**Data listing:**
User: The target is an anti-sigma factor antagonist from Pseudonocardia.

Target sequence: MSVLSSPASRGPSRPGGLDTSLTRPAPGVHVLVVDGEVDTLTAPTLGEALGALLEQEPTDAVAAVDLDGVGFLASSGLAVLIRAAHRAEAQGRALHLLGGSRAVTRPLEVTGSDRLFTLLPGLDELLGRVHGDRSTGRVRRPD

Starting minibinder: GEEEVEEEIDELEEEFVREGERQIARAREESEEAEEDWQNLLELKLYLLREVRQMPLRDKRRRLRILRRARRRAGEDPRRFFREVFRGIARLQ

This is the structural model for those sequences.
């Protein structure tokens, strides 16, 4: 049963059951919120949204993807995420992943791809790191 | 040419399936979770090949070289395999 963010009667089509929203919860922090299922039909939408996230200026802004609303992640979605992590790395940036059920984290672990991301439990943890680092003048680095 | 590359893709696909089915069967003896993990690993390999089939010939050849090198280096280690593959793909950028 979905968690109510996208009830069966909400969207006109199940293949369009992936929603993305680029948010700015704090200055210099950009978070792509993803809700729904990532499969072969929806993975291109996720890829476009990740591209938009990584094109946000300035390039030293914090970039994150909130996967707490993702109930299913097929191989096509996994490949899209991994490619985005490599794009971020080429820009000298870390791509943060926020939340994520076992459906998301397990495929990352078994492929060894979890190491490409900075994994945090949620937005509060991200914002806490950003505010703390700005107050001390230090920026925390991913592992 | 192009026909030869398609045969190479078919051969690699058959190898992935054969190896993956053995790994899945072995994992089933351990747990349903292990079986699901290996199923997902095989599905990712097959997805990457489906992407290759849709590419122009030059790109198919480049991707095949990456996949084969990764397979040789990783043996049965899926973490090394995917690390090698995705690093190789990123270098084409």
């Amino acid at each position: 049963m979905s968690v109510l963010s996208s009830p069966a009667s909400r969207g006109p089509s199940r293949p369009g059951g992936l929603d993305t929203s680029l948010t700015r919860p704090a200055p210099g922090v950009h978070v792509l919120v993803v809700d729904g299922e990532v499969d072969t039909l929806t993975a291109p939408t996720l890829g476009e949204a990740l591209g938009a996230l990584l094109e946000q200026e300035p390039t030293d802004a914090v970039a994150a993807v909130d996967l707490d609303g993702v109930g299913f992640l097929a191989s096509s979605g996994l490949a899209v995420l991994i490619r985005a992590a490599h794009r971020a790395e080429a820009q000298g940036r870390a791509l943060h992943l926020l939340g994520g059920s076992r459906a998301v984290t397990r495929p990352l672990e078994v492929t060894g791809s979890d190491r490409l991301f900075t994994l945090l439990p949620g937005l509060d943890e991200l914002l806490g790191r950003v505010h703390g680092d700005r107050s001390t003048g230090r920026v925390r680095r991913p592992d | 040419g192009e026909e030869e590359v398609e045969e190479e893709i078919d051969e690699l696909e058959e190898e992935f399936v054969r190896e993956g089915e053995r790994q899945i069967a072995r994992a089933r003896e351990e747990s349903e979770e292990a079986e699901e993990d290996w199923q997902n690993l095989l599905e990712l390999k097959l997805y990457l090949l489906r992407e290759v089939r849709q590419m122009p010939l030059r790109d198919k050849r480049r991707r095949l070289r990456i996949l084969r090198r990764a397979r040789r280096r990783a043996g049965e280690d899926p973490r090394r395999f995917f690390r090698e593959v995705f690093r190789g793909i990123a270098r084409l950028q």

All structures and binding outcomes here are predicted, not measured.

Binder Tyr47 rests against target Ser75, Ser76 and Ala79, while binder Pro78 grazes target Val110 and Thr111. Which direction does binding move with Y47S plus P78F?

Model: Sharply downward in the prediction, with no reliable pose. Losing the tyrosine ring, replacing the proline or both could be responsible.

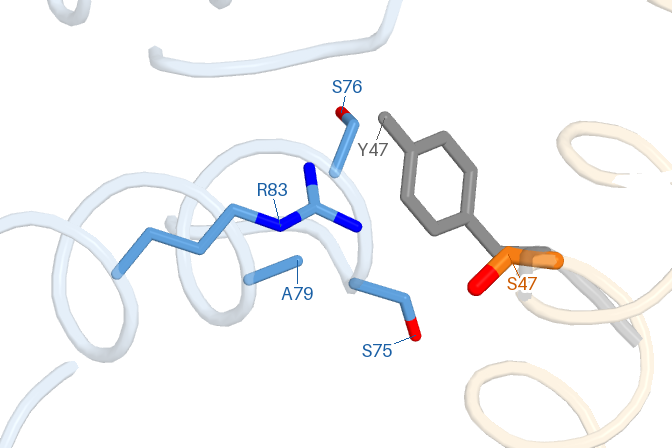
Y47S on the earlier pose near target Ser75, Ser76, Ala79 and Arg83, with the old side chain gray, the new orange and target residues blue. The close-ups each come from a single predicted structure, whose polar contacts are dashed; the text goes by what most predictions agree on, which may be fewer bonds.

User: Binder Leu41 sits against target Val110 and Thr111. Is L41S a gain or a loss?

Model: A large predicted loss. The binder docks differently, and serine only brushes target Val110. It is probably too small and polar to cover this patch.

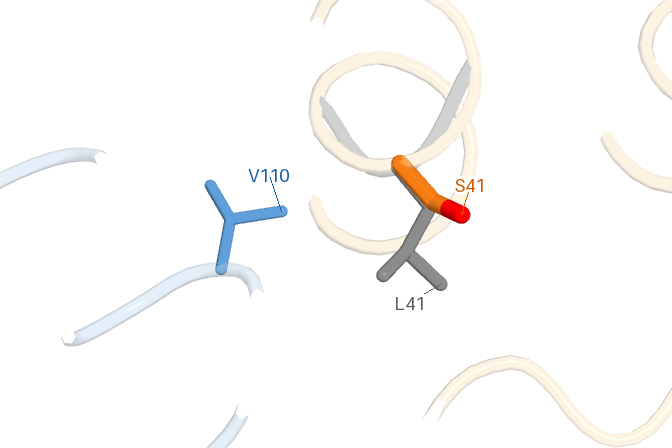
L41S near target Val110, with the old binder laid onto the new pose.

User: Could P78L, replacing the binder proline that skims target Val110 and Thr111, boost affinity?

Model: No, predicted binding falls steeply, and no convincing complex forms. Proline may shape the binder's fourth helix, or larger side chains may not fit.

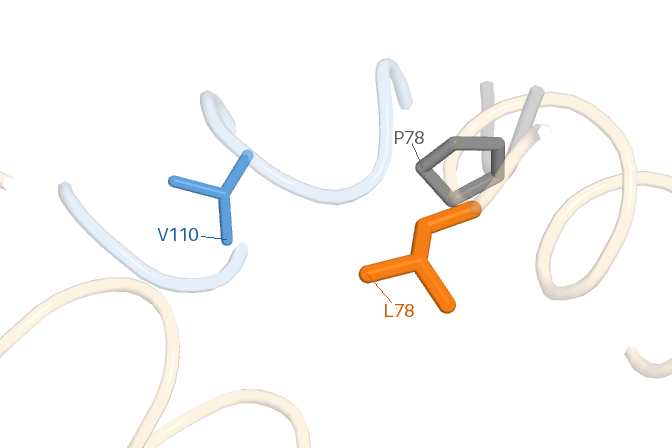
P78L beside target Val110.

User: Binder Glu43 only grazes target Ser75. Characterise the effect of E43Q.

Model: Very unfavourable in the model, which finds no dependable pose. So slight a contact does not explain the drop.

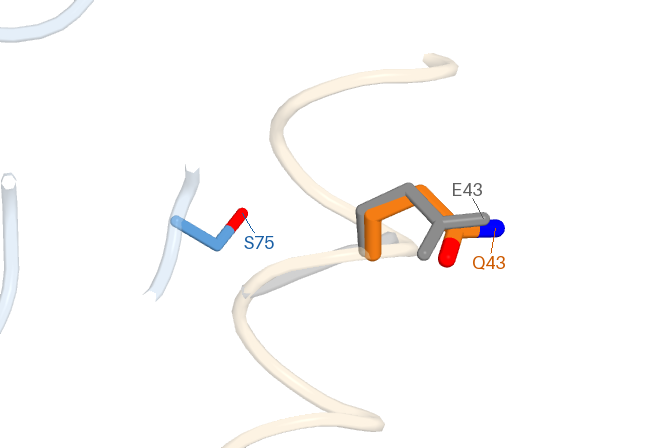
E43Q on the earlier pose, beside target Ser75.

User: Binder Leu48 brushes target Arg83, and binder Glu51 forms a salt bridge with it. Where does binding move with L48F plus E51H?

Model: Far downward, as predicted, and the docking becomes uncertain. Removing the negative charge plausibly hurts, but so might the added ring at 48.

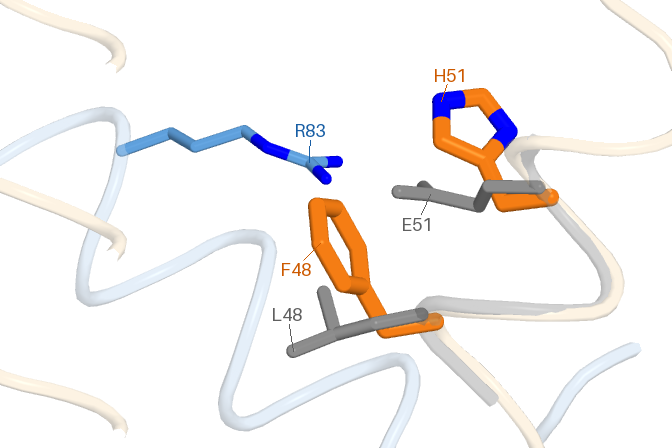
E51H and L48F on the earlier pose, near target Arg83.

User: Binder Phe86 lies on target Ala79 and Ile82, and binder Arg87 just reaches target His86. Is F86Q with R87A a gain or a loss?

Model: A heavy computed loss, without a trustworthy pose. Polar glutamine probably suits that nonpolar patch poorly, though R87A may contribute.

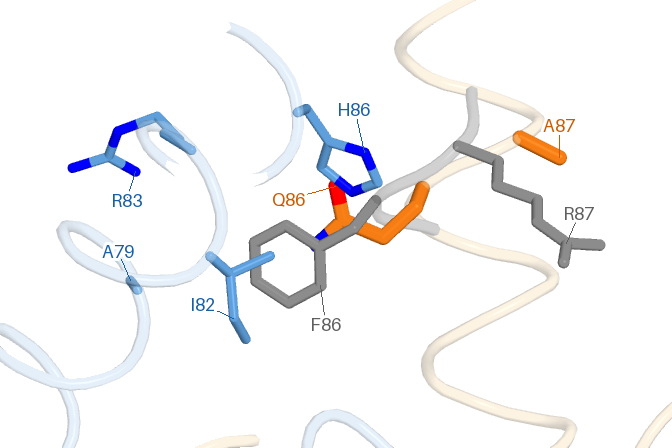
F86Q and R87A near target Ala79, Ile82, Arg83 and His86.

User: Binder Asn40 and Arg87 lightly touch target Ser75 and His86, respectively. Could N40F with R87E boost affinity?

**Task prompt:** Reproduce the span beginning at the line with "User: Binder Phe86" and ending at the last line of the entries above, inclusive, exactly as it stands. Exclude the pictures.

**Output of the exercise:**
User: Binder Phe86 lies on target Ala79 and Ile82, and binder Arg87 just reaches target His86. Is F86Q with R87A a gain or a loss?

Model: A heavy computed loss, without a trustworthy pose. Polar glutamine probably suits that nonpolar patch poorly, though R87A may contribute.

F86Q and R87A near target Ala79, Ile82, Arg83 and His86.

User: Binder Asn40 and Arg87 lightly touch target Ser75 and His86, respectively. Could N40F with R87E boost affinity?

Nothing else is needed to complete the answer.